Medi-Cal Eligibility Treatment of Retained Distributions for QDEs
The ABLE Act does not require that distributions from an ABLE account be used within the month the distribution is made, or within any specific period. The retained distribution from an ABLE account should continue to be disregarded after the month of receipt unless it was used for non-qualifying expenses.
It is not the responsibility of the CEW to track distributions for QDEs. If a distribution is retained for a future QDE, the county may inquire whether or not the distribution is for a QDE in order to determine how the retained distribution is treated for Medi-Cal eligibility purposes. Please see example below.
Example: A designated beneficiary takes out $1,000 from their ABLE account in June and reports that it is for a health-related QDE but does not spend the $1,000 until November when the health-related QDE is due. The $1,000 is not counted as income or as part of the property reserve from June through November as long as it is used to pay for the QDE.
Treatment of Previously Excluded QDEs Distribution Used for Non-Qualified purpose
Funds distributed from an ABLE account and used for non-qualified expenses are taxable and the amount that is taxable is countable income for the eligibility determination. The taxable amount is calculated using a formula established by the Internal Revenue Service. Counties must accept self-attestation of the amount of taxable income received due to distribution of ABLE account funds for non-qualified expenses. If the reported taxable income cannot be electronically verified, the income must be administratively verified.
The amount of funds distributed from an ABLE account that are used for non-qualified expenses are included in the property reserve. However, if the funds are spent down or returned to the ABLE account, the beneficiary may still be property eligible for that month if they are within the property limits at some point during the month. Similarly, a distribution that was previously excluded or retained for a QDE counts as property if used for a Non-qualified expense. CEWs should counsel applicants with an ABLE account that using funds from an ABLE account for non-qualified expenses may affect their Medi-Cal eligibility, and inform them of their duty to report. It is not the responsibility of the CEW to track QDEs. It is the beneficiary’s responsibility to report a change of circumstances to the county if they use funds in an ABLE account for non-qualified expenses. The CEW should apply regular property rules for Non-MAGI eligibility to determine if the reported funds used for non-qualified expenses would affect the beneficiary’s Medi-Cal eligibility.
Example 1: John takes out $10,000 from his ABLE account for a pre-ordered medical device in July. He pays a $5,000 deposit. While waiting for the medical device to be available, John gives his sister $1,000 from his ABLE distribution for her personal use in September. The $1,000 that John gave his sister is countable property and must be reported to the county. The county must follow 10-day notice requirements for adverse action, if appropriate. The remaining $4,000 that is retained is still an excluded resource if used to pay for a QDE.
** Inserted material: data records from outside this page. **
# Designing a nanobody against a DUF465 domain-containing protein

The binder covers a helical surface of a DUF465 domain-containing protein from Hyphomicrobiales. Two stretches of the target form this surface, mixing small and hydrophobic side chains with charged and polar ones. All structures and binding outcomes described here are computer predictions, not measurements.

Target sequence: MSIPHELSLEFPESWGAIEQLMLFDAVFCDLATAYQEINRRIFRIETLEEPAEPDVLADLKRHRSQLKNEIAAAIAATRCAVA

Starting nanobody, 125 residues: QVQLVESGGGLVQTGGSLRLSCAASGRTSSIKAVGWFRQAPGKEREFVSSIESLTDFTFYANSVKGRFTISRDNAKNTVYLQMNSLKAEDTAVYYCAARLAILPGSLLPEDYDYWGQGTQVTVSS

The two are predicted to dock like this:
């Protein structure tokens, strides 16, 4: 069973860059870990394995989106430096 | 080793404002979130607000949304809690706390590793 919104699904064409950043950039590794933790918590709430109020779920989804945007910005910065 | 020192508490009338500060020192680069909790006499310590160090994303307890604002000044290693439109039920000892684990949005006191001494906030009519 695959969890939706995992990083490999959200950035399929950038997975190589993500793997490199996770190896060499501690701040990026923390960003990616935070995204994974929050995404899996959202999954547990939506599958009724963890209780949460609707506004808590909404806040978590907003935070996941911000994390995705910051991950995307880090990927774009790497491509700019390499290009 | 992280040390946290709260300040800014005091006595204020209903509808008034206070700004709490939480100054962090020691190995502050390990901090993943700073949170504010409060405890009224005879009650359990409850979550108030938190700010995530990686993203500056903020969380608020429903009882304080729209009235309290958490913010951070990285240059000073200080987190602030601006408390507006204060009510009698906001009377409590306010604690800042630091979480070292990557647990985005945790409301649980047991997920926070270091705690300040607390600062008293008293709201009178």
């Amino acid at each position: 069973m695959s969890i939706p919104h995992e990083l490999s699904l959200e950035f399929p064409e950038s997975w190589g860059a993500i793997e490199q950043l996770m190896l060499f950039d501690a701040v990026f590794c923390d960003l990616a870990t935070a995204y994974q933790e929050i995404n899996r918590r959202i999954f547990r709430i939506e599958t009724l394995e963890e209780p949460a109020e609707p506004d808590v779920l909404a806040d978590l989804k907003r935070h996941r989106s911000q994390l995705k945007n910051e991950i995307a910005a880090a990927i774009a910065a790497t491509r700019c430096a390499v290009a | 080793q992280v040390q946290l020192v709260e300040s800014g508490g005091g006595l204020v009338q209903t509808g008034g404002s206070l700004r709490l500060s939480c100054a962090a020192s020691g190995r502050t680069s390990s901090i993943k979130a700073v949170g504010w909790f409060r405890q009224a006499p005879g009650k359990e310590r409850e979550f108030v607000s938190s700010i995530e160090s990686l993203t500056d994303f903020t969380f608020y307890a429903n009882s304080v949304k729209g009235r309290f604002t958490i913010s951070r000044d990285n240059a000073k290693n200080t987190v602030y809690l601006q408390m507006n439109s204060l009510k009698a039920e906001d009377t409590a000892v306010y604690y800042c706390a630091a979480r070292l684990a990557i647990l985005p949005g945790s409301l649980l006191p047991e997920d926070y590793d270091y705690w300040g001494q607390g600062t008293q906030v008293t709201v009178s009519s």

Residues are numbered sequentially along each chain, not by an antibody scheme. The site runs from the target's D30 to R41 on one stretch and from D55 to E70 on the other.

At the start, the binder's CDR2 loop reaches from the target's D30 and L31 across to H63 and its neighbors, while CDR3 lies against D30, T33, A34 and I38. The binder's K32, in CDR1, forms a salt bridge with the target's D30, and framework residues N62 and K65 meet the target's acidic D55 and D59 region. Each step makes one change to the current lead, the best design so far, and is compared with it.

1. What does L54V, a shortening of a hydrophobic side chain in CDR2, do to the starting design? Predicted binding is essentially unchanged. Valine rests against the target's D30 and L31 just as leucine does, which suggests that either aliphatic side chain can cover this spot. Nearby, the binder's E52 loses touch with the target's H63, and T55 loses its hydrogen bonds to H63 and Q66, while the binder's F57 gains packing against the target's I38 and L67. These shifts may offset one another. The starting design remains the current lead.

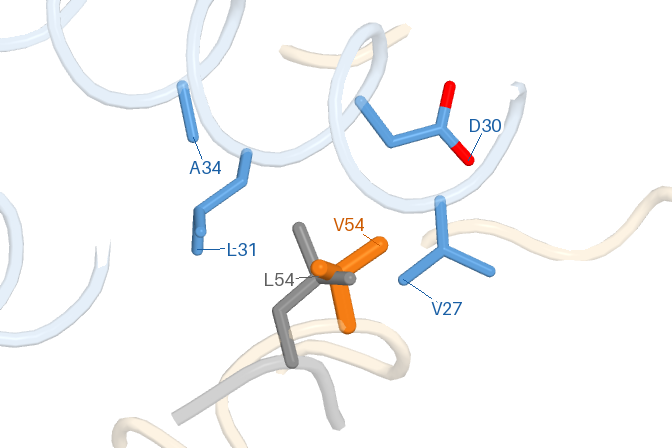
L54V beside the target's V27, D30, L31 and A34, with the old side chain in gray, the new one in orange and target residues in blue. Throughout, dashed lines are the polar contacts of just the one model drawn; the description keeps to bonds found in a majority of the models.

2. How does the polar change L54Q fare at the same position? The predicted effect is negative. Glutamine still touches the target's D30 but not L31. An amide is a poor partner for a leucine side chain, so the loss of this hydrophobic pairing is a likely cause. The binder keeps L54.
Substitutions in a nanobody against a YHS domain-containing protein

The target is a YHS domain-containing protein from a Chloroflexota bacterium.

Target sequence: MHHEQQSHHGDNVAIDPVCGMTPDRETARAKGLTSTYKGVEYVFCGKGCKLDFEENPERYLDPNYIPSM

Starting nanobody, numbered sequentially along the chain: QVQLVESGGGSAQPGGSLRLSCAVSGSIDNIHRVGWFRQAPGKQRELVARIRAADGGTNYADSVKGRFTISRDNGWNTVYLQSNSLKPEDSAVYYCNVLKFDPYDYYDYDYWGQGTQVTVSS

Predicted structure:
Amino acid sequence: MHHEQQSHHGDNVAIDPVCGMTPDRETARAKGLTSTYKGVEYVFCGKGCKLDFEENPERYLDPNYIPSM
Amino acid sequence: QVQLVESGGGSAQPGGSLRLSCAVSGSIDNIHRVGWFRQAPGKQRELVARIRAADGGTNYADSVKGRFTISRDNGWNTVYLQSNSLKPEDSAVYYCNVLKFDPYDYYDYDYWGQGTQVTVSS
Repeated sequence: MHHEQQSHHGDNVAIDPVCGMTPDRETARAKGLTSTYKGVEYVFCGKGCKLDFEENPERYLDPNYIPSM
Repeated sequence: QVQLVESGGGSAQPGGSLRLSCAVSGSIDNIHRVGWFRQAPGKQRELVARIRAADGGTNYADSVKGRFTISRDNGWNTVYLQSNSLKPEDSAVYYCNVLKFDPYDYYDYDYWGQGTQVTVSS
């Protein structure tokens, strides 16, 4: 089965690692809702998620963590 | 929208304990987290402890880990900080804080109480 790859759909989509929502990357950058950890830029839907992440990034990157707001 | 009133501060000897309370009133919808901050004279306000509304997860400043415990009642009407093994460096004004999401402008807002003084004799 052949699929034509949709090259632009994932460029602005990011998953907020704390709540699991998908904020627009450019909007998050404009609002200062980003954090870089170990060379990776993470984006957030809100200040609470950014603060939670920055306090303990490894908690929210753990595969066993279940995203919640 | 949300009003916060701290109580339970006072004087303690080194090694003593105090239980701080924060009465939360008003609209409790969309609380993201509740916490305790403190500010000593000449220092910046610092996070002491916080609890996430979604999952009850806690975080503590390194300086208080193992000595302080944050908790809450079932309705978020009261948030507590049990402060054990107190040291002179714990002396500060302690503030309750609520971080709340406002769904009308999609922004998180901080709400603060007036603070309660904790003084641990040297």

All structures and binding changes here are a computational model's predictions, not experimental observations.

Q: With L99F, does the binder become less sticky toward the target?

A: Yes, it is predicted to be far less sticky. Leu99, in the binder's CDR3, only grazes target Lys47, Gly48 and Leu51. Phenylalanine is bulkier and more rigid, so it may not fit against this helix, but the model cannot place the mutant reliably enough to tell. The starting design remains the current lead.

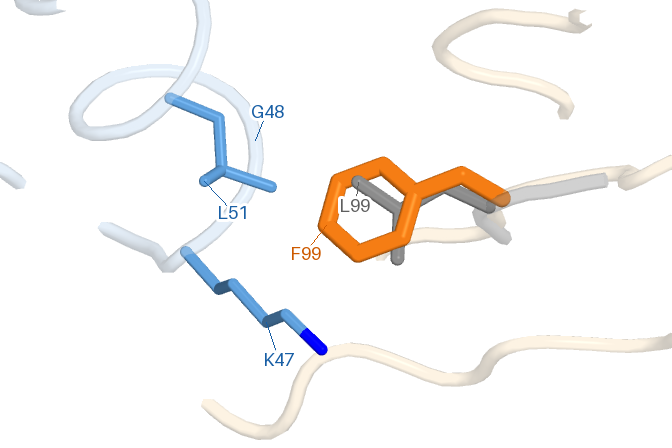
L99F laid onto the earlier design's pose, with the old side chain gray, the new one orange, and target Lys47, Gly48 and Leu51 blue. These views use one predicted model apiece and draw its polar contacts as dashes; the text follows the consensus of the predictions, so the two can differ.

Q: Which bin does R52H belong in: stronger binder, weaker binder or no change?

Once the beneficiary no longer intends to use the distribution, or a portion thereof, for a QDE, it is counted as property.
Example 2: Mary takes out $6,000 from her ABLE account to pay for her educational expense that is a QDE. Before school started, Mary got a job, decided not to go to the school, and reports her change of intent to the county. The $6,000 would count as property starting in the month that she decided to use it for a Non-QDE. The county must counsel Mary about spend down. Mary may spend down the $6,000, use it for another QDE or return the funds to her ABLE account before the end of the month in order to spend down any excess property.